The finding that one in four cancer patients is only diagnosed once after they end up in A&E is reported in several papers, including this morning´s Guardian.

Some 58,400 cancer cases a year in England - or 24% of all those diagnosed - are identified only once the sufferer has been admitted to hospital as an emergency, the paper says. The proportion is even higher for the over-70s, at 31% of all cases.

The figures emerged from a National Cancer Intelligence Network study of 739,667 people who were diagnosed with the disease in England in 2006-2008. The Guardian says the figures raise fresh questions about the NHS´s ability to spot the disease early enough.

 

The Telegraph is among the papers reporting that twice as many people die after surgery in NHS hospitals as previously thought.

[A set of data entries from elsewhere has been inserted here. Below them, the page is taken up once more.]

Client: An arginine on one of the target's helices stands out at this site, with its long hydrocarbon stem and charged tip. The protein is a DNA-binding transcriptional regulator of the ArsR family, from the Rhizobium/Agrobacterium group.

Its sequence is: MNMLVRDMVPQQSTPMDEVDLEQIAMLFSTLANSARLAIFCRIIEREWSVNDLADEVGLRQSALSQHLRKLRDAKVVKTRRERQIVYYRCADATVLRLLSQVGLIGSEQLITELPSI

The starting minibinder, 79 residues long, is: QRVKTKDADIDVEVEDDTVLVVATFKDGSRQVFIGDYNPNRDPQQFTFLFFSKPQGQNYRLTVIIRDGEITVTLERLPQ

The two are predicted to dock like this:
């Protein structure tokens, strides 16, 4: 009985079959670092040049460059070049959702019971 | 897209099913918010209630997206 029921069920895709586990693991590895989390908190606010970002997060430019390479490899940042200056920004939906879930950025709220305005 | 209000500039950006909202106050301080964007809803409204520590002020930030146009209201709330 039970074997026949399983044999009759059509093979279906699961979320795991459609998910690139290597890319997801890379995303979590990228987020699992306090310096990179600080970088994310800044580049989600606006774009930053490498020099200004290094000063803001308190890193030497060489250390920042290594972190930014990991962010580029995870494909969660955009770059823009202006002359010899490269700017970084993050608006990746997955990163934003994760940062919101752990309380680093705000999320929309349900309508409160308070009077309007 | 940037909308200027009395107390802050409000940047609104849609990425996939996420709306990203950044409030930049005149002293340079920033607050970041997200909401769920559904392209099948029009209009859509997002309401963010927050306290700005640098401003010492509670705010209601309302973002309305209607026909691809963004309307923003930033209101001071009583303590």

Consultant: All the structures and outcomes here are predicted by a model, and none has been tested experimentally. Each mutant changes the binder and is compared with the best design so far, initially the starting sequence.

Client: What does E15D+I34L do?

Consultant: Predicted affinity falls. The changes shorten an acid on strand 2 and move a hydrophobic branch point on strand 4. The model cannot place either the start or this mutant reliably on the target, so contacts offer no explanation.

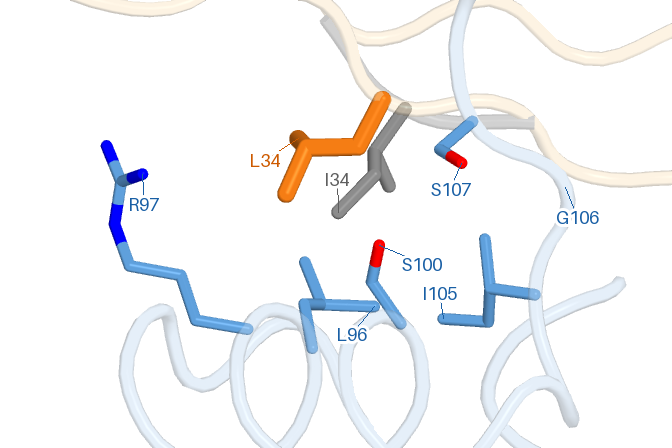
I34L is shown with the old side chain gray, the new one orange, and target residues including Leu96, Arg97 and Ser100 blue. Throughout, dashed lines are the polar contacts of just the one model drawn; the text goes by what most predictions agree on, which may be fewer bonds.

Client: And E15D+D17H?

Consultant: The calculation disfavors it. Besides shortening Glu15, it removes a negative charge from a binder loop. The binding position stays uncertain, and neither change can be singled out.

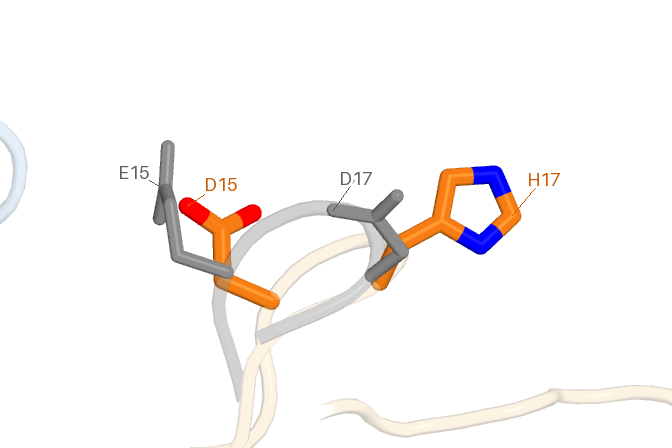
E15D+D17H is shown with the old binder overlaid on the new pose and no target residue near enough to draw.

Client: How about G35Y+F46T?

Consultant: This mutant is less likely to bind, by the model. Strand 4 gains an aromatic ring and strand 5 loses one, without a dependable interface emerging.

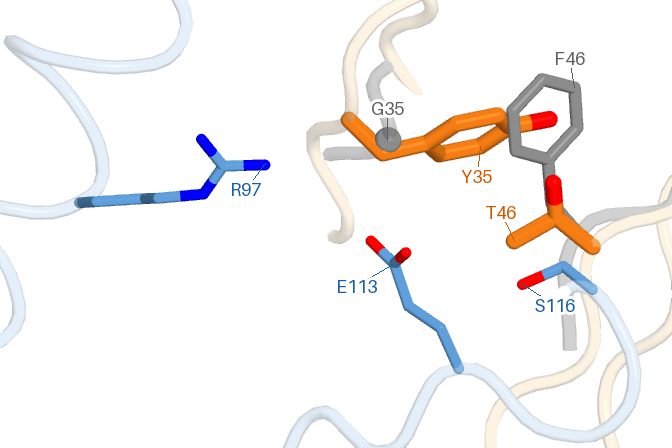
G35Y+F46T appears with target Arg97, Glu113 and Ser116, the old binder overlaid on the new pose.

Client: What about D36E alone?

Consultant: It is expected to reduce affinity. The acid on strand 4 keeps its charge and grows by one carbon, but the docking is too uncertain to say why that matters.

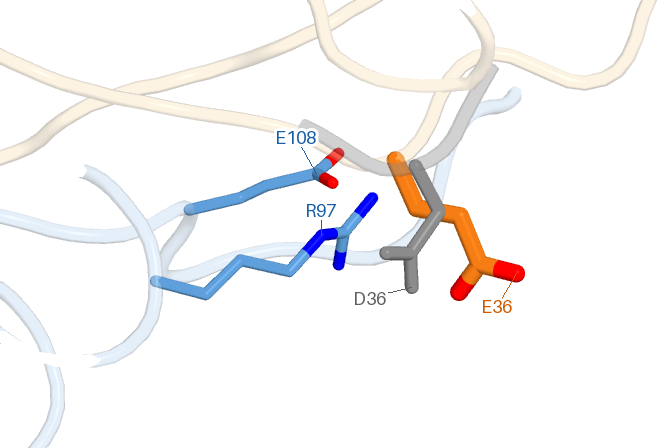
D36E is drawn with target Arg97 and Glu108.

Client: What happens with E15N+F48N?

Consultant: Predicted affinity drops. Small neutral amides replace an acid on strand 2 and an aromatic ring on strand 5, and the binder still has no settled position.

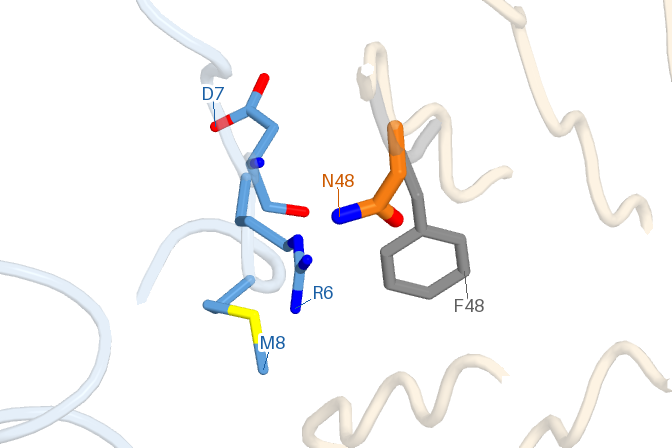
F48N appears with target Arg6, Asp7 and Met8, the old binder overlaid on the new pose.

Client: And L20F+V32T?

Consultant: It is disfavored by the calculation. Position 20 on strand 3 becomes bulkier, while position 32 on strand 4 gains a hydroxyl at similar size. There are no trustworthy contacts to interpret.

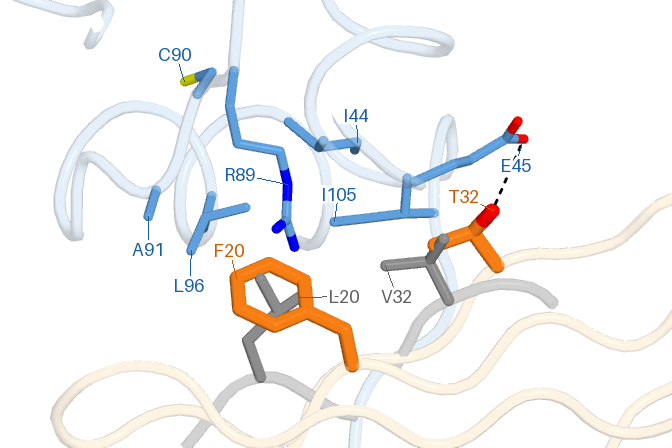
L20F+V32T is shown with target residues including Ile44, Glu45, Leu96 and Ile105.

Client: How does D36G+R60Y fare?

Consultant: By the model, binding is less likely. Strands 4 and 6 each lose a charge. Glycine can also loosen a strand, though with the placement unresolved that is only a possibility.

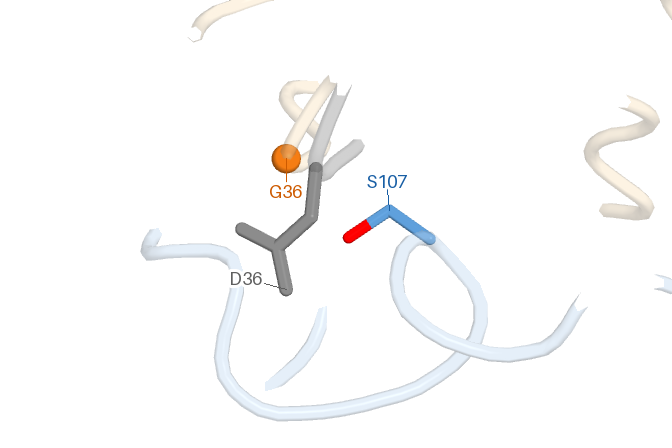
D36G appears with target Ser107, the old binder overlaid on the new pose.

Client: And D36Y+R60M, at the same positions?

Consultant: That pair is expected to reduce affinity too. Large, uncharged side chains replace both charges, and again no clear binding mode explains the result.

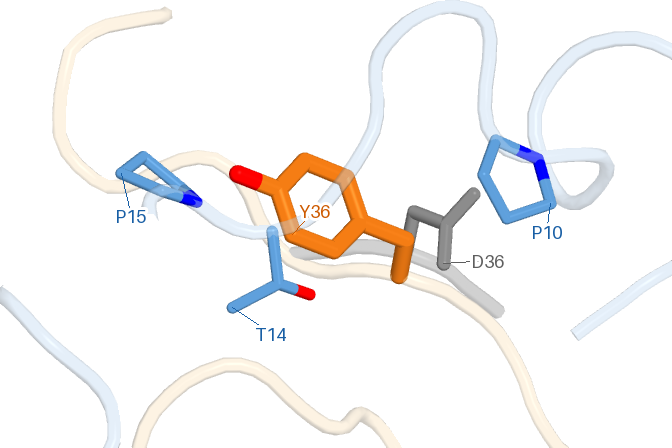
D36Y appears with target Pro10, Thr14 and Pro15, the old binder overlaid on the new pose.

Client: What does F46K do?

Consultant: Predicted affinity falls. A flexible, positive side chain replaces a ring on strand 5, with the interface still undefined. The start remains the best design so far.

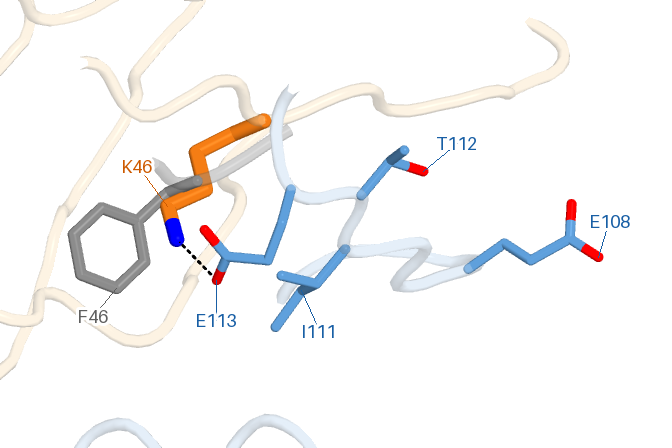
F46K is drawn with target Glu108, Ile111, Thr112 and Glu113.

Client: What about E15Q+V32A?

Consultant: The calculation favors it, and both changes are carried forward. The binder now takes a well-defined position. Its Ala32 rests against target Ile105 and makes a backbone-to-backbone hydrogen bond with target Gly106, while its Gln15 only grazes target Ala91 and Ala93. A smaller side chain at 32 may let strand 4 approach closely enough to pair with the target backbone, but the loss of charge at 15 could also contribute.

It says the overall chance of dying within two months of surgery is one in 28 (3.6 per cent) according to a study published in The Lancet which finds serious shortcomings in the way many patients are treated.

The paper says the latest study examined 10,630 cases in British hospitals during one week in April 2011. These included both pre-planned and emergency operations, but excluded those not requiring an overnight stay, as well as cardiac, neurological, radiological or obstetric surgery.

It quotes author Dr Rupert Pearse, a reader in intensive care medicine at Barts and the London School of Medicine and Dentistry, as saying that patients are also being sent back to general wards after surgery rather than critical care beds because of a ‘one-size fits all' approach that is ‘ingrained' in the NHS.

Lessons need to be learnt from cardiac surgery, where information on death rates is freely available and hospitals vie to be the best, according to the Telegraph.

 

Elsewhere, the Guardian reports that the chair of the parliamentary public accounts committee, the Labour MP Margaret Hodge, has asked the National Audit Office to investigate private company Serco, after claims it presented false data to the NHS 252 times on the performance of its out-of-hours GP service in Cornwall.